曾子牧從喉嚨里發出一聲輕笑:“你這個樣子,真像做妻子的同剛出差回來的丈夫抱怨孩子的感覺。”
“哪、哪有,你別想歪了。”
“是我想歪了,還是你想歪了?”
“我能有什么好想歪的。”
“真的沒有嗎?”
曾子牧說話間又逼近了一步,整個人都快貼到嚴幼微身上了。他清淡的氣息在空氣里微微彌漫開來,帶了點淡淡的薄荷香,十分好聞。
嚴幼微一下子嗅到了其中的危險氣息,心跳不由自主就加快了速度:“我、我沒亂想什么,你、你別誤會了。”
“你覺得我該誤會什么?誤會你這一天其實很想我?”
確實有點想他,可嘴上絕對不能承認:“誰想你了,我跟陽陽過得很好。”
“是嗎?那這手上的傷怎么來的?”曾子牧捏住她的手腕,舉到燈下仔細看。剛剛進門的時候他就留意到了,不過一直沒找到機會問。
嚴幼微一看那傷就想起失蹤了夏小喬,頓時情緒低落:“沒什么,昨天碰上個老朋友。”
“碰上個老朋友就搞成這樣?看來是個強壯的男人。”
“不是,是個女人。你也見過的,就是上次學校慶典時,你害人被噴一身酒的那個女生。”
“哪個女人?完全沒有印象。”他上次不過是想教訓一下那個對嚴幼微出言不遜的女人,至于她那酒噴到了誰身上,他完全沒留意。
“算了,想不起來就不要想了,反正也不重要。”
“行,那就不談那個女人。來談談這傷吧。一個女人跟你有多大的仇,才會把你搞成這樣?”
“這個……你就不要管了,已經解決了。”
“是嗎?”曾子牧說著又去看那些傷,還伸出手指輕輕摸了摸。
嚴幼微的手腕被這么長時間的捏著,皮膚上滿是曾子牧指尖的溫度和觸感。

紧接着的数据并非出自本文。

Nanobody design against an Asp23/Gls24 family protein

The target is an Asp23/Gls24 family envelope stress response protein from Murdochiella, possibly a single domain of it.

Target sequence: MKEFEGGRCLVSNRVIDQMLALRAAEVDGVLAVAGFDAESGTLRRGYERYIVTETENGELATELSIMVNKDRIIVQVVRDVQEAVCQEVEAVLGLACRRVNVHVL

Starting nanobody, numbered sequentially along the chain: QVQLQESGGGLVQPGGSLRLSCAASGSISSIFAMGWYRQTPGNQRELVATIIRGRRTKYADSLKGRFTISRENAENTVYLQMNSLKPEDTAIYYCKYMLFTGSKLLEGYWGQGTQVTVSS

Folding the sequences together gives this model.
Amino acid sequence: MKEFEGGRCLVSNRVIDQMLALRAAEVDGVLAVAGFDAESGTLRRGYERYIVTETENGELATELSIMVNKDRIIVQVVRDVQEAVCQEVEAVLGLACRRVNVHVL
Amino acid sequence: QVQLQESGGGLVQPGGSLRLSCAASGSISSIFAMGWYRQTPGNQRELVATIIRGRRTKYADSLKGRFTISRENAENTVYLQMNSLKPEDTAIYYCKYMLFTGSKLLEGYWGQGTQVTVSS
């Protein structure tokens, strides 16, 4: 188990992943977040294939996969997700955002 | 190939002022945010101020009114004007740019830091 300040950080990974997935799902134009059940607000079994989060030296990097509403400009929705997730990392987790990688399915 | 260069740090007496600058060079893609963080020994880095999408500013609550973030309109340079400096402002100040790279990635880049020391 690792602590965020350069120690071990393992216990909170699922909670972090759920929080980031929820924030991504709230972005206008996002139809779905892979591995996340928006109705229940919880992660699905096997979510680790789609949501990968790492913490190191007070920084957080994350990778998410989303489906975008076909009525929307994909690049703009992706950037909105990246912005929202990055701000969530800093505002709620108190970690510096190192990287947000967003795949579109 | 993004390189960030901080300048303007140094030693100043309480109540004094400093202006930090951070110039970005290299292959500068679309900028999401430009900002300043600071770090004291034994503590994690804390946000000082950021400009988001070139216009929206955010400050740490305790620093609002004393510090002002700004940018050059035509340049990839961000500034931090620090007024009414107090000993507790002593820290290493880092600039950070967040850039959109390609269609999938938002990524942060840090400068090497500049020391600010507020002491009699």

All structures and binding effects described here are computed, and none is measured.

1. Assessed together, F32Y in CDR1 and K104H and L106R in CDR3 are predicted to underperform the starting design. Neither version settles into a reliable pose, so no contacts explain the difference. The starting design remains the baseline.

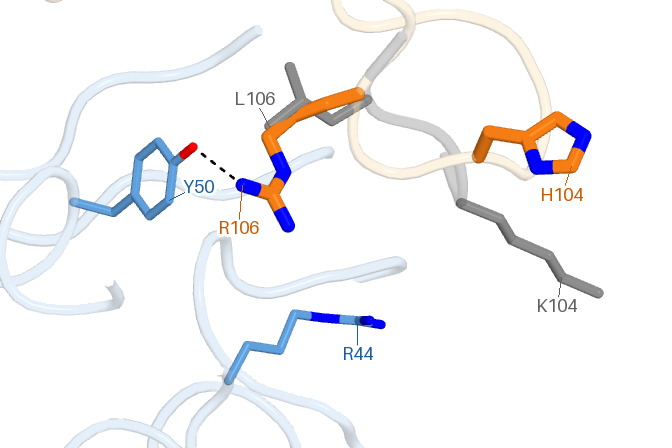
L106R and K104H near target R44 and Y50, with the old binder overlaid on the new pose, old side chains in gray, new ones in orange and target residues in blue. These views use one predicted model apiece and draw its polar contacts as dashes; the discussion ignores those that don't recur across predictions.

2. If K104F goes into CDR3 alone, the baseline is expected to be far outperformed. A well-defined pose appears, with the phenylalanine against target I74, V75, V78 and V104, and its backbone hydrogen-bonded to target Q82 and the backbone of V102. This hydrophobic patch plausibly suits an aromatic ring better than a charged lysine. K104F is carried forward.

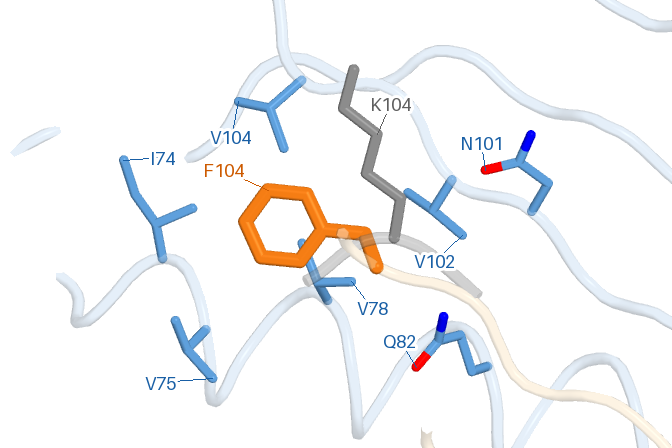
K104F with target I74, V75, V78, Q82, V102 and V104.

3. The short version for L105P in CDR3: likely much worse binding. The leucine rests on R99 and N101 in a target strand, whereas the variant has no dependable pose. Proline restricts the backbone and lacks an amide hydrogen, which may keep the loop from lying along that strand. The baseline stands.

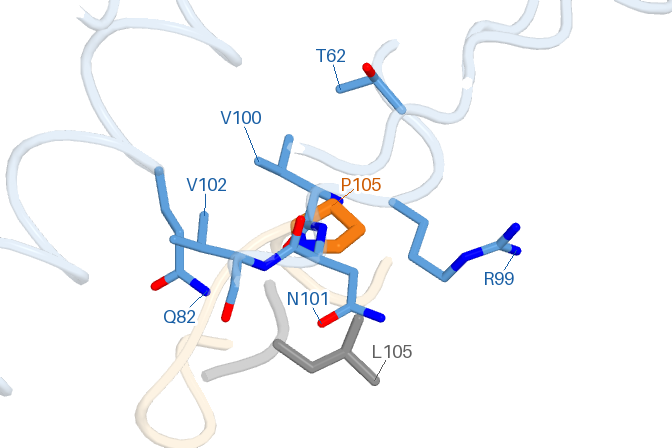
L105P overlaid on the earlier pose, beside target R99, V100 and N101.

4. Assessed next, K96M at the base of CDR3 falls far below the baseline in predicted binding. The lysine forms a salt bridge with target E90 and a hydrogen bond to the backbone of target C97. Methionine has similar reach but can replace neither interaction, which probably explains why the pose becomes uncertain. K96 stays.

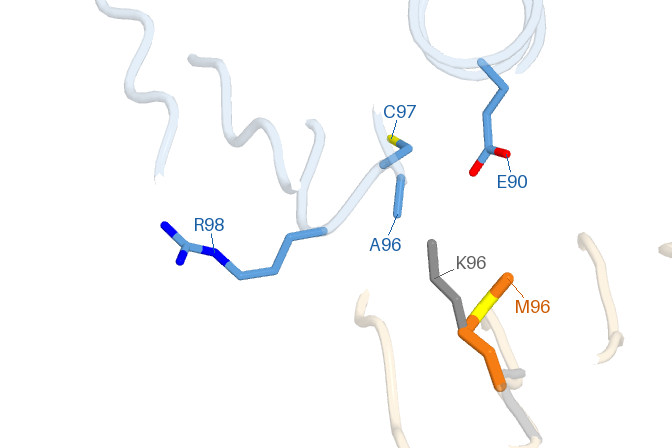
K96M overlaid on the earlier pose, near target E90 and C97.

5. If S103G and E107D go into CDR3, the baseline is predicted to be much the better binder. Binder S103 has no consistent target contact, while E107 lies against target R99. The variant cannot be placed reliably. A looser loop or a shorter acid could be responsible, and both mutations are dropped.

兩人離得這么近,他的動作又這么輕柔,屋里充滿了曖昧挑/逗的情愫,搞得她心頭癢癢的。
總覺得任由曾子牧放肆下去,今晚就真的要發生點什么了。
想到這里嚴幼微掙脫了他的手,邊后退邊道:“一點小傷你別看了,你坐飛機累了吧,要不要先洗個澡?”
她說話的語速有點快,完全暴露了內心的慌張。因為慌亂,她退的時候步伐就有些凌亂,一個不留神就踩到了陽陽的一塊樂高積木。然后她腳踝一扭身體一晃,輕叫一聲后整個人就向后倒了下去。
曾子牧依舊端著一張淡定的臉,只一伸手就把嚴幼微攔腰“撈”了起來,順便把她整個人摟進了懷里:“我不累,抱著你就一點兒也不累了。”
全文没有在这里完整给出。